From Dust to Dust

How dust will impact human health in the future will be determined by land use practices, climate variability, and climate change.

Dust cloud over farm house

Read Time: 3 minutes


John Steinbeck cemented the Dust Bowl in the American mind with his 1939 novel, The Grapes of Wrath. The story weaves together the compound impacts of oppressive social structures and environmental hazards on a sharecropping family in Oklahoma. The long journey of the Joads to California was the story of millions of Americans. The dust storms that ravaged the states of the Great Plains in the 1930s and 40s contributed to, in partnership with the Great Depression, an era of displacement and economic collapse.

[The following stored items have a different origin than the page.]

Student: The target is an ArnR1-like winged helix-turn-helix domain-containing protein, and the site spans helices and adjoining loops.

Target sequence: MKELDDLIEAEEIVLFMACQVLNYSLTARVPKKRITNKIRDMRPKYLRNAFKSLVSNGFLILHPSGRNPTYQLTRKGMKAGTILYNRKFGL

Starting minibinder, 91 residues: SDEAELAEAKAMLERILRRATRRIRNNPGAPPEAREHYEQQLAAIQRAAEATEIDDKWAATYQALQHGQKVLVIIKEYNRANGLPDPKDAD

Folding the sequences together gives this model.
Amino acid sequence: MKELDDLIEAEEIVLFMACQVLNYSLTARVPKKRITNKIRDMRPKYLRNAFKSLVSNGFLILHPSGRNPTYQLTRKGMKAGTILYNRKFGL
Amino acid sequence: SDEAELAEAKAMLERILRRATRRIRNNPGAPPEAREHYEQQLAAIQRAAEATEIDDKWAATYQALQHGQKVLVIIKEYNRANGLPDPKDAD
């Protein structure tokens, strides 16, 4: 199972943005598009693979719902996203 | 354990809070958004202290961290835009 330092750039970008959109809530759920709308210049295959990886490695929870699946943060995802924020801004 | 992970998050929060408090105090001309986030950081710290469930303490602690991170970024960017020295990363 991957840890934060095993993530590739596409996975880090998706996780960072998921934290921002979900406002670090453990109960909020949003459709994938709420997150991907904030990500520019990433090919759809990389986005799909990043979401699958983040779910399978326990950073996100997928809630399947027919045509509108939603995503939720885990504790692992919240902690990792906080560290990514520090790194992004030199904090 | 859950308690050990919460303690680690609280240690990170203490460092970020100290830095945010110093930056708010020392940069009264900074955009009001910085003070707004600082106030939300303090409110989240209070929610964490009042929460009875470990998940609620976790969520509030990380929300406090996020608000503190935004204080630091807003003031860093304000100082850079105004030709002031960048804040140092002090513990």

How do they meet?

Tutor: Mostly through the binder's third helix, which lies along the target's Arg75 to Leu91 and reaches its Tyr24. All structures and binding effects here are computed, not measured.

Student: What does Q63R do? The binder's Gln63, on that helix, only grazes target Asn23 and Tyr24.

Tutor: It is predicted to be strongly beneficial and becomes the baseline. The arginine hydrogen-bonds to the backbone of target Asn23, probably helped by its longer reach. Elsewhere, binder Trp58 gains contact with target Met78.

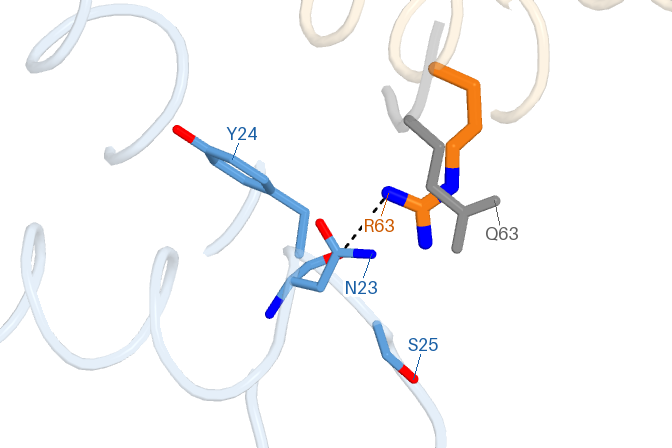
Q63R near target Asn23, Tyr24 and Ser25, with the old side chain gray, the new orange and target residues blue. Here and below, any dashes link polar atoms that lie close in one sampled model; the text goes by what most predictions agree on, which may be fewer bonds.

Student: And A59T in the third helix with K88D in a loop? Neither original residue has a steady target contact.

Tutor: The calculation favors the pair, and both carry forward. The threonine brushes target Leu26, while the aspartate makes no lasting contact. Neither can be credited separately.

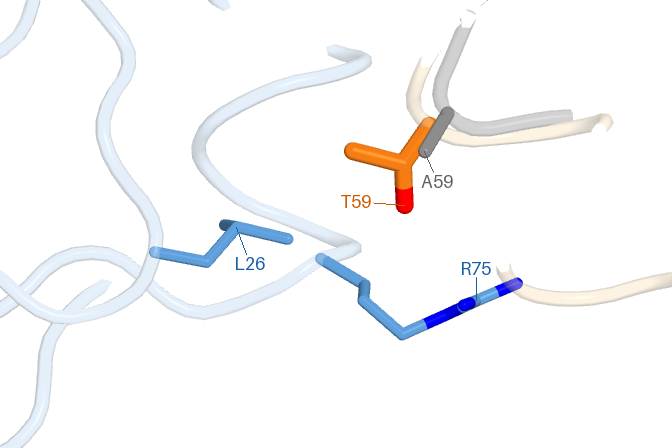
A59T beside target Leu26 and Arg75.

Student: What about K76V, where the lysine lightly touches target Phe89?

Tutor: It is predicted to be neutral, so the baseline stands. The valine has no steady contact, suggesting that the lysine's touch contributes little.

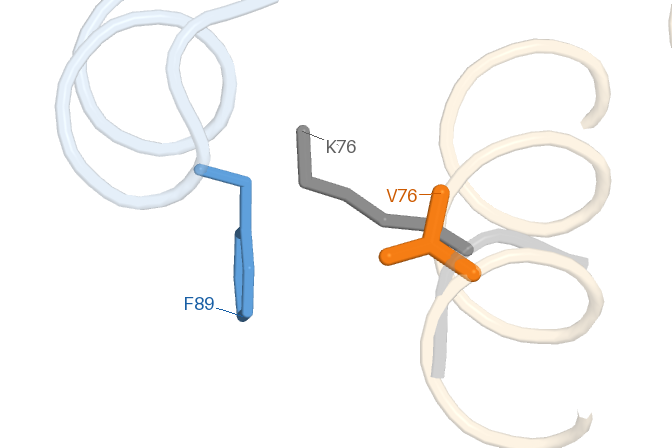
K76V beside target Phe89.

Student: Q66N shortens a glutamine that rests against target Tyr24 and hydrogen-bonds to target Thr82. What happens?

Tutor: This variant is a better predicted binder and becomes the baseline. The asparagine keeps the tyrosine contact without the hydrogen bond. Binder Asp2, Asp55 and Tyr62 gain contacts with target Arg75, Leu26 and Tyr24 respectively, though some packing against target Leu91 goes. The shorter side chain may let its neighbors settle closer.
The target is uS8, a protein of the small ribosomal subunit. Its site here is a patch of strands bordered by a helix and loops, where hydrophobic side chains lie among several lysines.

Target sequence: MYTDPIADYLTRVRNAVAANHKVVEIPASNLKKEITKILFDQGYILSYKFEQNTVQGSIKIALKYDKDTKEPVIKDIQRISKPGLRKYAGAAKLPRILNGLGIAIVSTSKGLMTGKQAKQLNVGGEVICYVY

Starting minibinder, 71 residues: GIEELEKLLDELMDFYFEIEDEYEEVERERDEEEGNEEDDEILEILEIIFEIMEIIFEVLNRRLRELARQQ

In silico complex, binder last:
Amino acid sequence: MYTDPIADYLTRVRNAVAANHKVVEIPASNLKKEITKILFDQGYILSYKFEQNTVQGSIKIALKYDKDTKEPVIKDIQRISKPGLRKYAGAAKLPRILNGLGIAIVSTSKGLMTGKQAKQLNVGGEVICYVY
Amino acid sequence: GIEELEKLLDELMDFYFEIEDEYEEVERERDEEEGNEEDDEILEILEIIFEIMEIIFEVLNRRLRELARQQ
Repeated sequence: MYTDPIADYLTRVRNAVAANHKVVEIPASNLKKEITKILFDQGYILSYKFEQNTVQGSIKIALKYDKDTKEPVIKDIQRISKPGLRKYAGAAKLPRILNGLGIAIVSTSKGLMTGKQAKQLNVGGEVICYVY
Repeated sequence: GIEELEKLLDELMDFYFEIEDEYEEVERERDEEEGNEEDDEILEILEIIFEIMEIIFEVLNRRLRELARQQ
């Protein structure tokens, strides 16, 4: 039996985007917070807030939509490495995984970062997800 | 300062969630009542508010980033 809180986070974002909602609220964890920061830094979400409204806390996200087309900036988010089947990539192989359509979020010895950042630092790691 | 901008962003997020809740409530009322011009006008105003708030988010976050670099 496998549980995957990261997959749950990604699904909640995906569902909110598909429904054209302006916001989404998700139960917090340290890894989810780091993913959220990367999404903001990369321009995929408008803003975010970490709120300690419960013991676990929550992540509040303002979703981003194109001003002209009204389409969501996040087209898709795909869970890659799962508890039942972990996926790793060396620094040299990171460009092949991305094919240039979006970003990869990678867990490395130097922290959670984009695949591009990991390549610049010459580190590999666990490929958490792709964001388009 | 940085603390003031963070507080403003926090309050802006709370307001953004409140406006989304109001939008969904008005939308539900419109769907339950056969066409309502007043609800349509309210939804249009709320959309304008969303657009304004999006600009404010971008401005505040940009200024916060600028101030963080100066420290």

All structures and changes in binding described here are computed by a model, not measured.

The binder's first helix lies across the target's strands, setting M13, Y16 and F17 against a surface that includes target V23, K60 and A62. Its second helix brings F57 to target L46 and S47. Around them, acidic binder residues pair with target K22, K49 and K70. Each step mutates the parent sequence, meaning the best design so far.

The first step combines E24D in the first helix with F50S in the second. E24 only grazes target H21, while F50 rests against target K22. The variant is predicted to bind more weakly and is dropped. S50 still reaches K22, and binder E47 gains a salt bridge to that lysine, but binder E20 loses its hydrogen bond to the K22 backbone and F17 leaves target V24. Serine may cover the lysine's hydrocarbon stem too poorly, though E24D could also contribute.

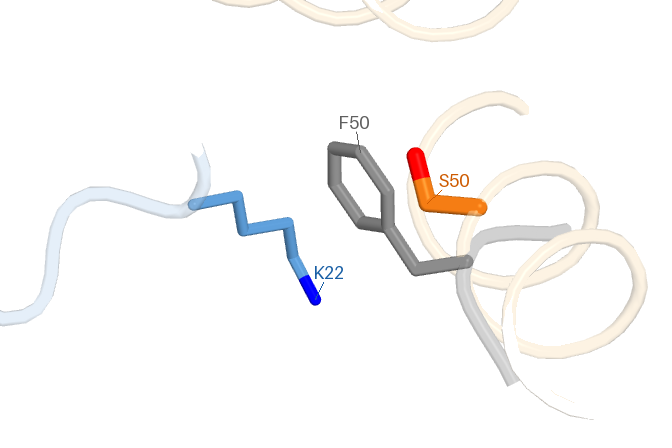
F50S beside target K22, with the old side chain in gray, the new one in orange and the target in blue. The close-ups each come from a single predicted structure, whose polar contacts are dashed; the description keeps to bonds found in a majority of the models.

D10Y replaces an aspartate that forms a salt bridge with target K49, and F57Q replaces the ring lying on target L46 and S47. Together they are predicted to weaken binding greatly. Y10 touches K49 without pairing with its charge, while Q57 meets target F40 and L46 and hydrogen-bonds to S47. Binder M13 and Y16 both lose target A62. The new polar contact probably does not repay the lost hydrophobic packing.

The storms were largely caused by land mismanagement that turned grassland into farmland. Many families migrated to the Great Plains in the early 1900s due to federal farmstead policies incentivizing cultivation. High crop prices and heavy rainfall during the 1920s encouraged new arrivals to plant cash crops that eat away at topsoil. A period of drought in the 1930s intensified the drying of top soil and increased the presence of dust. Strong wind storms lifted dust into “black blizzards.”

The Dust Bowl had lasting impacts on American society. The migration from the middle of the continent started the long decline of rural populations. The 1930s also saw a period of government investment in relief funds, including the largest aid contributions approved by the federal government and the creation of land conservation and water management policies.

A study by Robert Alexander and team looked retroactively at the health effects of the Dust Bowl. It is estimated that 3.5 million people migrated due to the Dust Bowl. Nine million acres of farmland were left abandoned, often with dust piled 2 to 4 feet high. The dust storms contributed to increased death from measles, meningitis, respiratory and cardiovascular conditions.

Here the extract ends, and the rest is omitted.